►
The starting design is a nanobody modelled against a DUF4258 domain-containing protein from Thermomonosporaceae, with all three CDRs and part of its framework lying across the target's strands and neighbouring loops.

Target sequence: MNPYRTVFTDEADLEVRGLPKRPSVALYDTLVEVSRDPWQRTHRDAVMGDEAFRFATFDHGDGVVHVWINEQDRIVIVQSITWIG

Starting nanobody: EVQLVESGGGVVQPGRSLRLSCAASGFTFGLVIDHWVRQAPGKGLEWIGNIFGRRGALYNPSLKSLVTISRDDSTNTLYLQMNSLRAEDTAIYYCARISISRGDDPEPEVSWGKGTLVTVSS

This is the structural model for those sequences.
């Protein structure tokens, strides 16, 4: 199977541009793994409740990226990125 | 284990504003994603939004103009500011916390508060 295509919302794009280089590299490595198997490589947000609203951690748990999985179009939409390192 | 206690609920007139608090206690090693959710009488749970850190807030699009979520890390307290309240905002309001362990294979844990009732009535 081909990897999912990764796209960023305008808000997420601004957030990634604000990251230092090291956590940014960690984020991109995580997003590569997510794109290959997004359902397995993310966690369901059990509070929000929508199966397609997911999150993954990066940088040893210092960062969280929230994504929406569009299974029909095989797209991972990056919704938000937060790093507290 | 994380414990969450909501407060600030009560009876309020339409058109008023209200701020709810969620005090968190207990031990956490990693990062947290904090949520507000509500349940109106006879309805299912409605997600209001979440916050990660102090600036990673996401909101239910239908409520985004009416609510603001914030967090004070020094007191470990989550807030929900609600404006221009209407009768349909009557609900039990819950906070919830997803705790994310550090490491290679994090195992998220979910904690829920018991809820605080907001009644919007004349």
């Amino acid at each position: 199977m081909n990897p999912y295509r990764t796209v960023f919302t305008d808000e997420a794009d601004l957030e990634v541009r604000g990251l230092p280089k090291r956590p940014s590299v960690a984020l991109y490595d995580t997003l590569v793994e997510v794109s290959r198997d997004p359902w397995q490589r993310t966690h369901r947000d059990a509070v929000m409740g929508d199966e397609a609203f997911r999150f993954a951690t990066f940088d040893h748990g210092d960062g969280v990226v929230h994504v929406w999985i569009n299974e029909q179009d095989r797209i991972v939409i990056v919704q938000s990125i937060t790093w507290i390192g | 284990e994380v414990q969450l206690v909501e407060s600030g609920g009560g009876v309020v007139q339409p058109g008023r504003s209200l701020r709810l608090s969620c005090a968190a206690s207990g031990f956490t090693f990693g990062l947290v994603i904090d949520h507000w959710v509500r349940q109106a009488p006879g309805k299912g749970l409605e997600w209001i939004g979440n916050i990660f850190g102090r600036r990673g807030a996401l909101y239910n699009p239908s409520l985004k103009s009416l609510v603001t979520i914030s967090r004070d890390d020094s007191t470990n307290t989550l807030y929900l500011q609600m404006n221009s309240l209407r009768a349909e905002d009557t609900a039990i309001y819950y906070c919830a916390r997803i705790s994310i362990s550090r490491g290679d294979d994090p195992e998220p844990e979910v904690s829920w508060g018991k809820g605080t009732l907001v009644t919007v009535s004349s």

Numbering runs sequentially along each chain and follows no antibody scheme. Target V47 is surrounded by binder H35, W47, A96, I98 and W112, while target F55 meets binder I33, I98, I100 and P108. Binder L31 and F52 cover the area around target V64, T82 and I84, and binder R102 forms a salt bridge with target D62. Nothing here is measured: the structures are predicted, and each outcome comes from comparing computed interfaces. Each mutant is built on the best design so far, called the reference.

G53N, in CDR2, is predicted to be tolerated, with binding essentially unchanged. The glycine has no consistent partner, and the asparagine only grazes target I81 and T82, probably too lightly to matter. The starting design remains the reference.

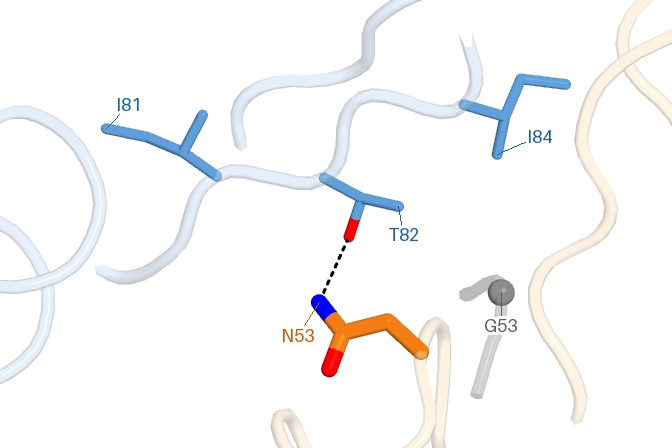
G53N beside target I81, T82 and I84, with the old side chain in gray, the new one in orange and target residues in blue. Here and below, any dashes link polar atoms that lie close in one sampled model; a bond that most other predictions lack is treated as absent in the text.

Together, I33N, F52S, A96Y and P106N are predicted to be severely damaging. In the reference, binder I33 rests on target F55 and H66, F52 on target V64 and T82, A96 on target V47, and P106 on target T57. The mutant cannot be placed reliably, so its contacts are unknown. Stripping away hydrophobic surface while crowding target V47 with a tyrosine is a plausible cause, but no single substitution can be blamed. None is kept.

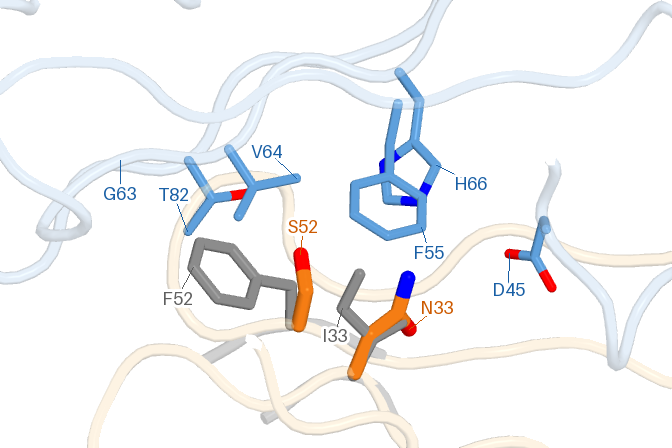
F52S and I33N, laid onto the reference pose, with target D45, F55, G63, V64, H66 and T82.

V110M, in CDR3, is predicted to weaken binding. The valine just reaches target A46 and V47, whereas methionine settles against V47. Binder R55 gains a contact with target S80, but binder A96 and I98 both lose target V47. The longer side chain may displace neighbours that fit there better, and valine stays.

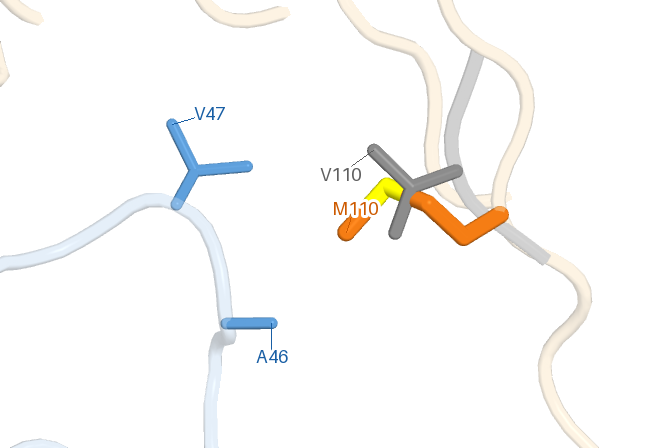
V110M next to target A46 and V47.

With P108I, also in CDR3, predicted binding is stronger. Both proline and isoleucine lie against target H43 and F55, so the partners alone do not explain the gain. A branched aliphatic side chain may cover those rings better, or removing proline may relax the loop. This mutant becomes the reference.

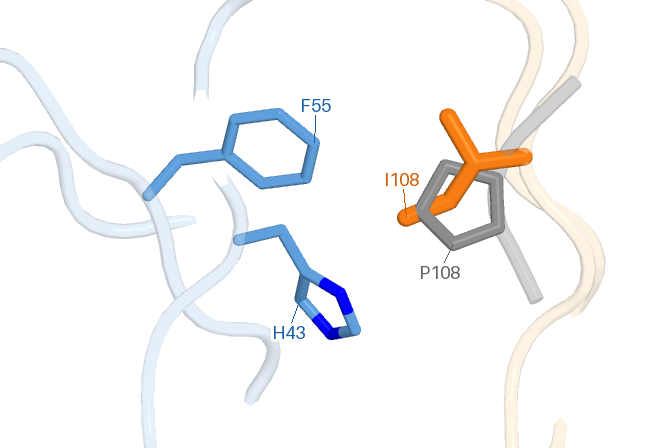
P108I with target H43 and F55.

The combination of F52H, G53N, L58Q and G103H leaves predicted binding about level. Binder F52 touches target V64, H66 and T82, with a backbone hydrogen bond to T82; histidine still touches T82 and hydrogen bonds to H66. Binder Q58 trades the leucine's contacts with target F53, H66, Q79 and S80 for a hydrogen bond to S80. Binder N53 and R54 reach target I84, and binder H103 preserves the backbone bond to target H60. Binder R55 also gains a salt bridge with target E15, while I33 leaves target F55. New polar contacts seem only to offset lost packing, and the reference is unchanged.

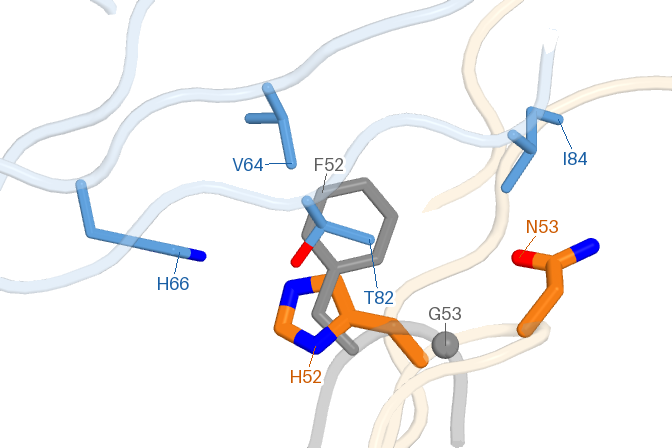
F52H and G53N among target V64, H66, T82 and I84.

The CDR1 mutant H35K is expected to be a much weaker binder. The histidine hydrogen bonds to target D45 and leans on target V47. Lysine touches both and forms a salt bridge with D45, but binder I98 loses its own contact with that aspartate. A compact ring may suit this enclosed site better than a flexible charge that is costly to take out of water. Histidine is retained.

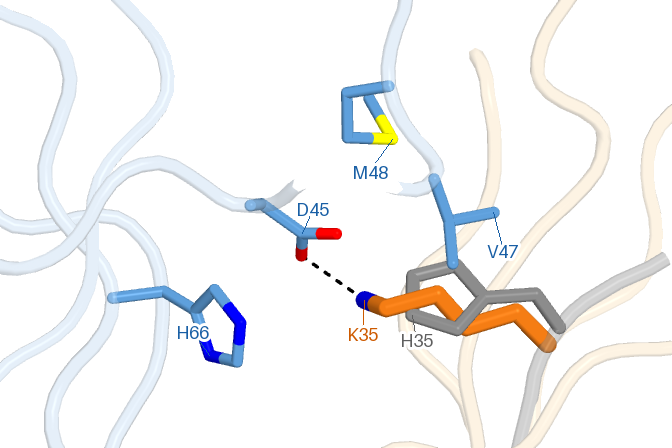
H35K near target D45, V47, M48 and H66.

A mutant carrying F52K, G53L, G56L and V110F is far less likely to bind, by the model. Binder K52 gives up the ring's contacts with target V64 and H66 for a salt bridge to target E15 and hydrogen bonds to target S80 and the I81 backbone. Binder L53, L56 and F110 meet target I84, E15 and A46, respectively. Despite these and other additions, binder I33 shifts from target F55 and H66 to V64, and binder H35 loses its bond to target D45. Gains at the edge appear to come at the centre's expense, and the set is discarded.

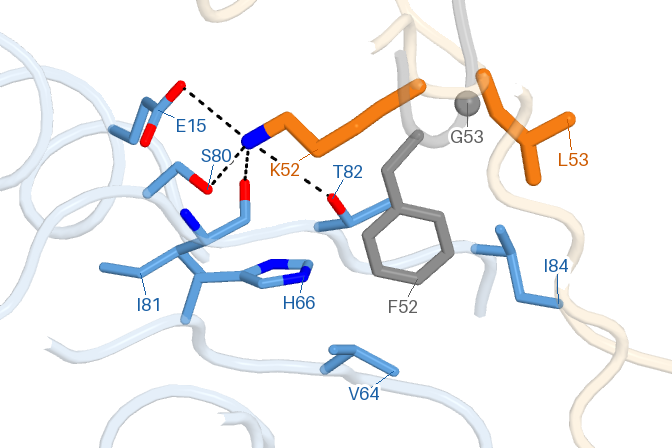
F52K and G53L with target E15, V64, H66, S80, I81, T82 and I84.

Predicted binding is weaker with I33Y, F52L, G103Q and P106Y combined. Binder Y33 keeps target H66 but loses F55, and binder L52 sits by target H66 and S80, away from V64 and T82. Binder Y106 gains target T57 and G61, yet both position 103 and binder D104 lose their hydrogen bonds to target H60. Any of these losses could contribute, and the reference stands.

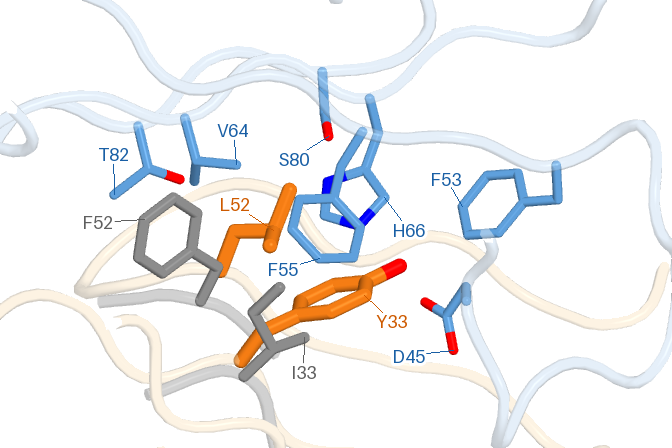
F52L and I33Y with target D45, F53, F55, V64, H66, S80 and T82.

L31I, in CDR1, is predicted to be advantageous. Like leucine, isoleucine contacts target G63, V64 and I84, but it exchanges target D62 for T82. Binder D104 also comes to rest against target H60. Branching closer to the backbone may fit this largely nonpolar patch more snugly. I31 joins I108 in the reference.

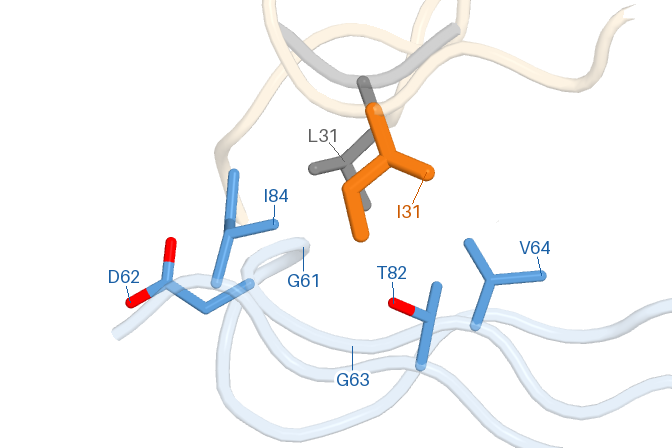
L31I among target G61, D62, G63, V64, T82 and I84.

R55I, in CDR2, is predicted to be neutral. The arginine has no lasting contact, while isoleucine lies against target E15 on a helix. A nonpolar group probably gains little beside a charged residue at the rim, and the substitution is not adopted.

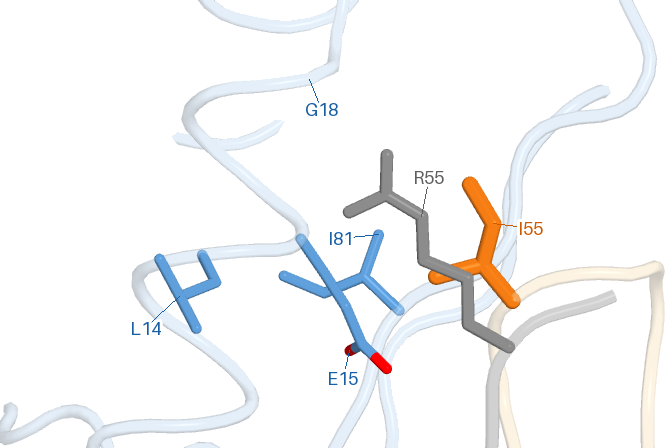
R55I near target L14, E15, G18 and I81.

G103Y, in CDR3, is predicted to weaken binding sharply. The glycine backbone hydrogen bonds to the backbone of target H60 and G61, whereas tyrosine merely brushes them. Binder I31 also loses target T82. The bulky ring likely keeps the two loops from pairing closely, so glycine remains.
◄
▶ **Description of the task**
Up to and including the line containing "This is the", please write out the listing exactly, starting from its first line.

▶ **Exercise answer**
The starting design is a nanobody modelled against a DUF4258 domain-containing protein from Thermomonosporaceae, with all three CDRs and part of its framework lying across the target's strands and neighbouring loops.

Target sequence: MNPYRTVFTDEADLEVRGLPKRPSVALYDTLVEVSRDPWQRTHRDAVMGDEAFRFATFDHGDGVVHVWINEQDRIVIVQSITWIG

Starting nanobody: EVQLVESGGGVVQPGRSLRLSCAASGFTFGLVIDHWVRQAPGKGLEWIGNIFGRRGALYNPSLKSLVTISRDDSTNTLYLQMNSLRAEDTAIYYCARISISRGDDPEPEVSWGKGTLVTVSS

This is the structural model for those sequences.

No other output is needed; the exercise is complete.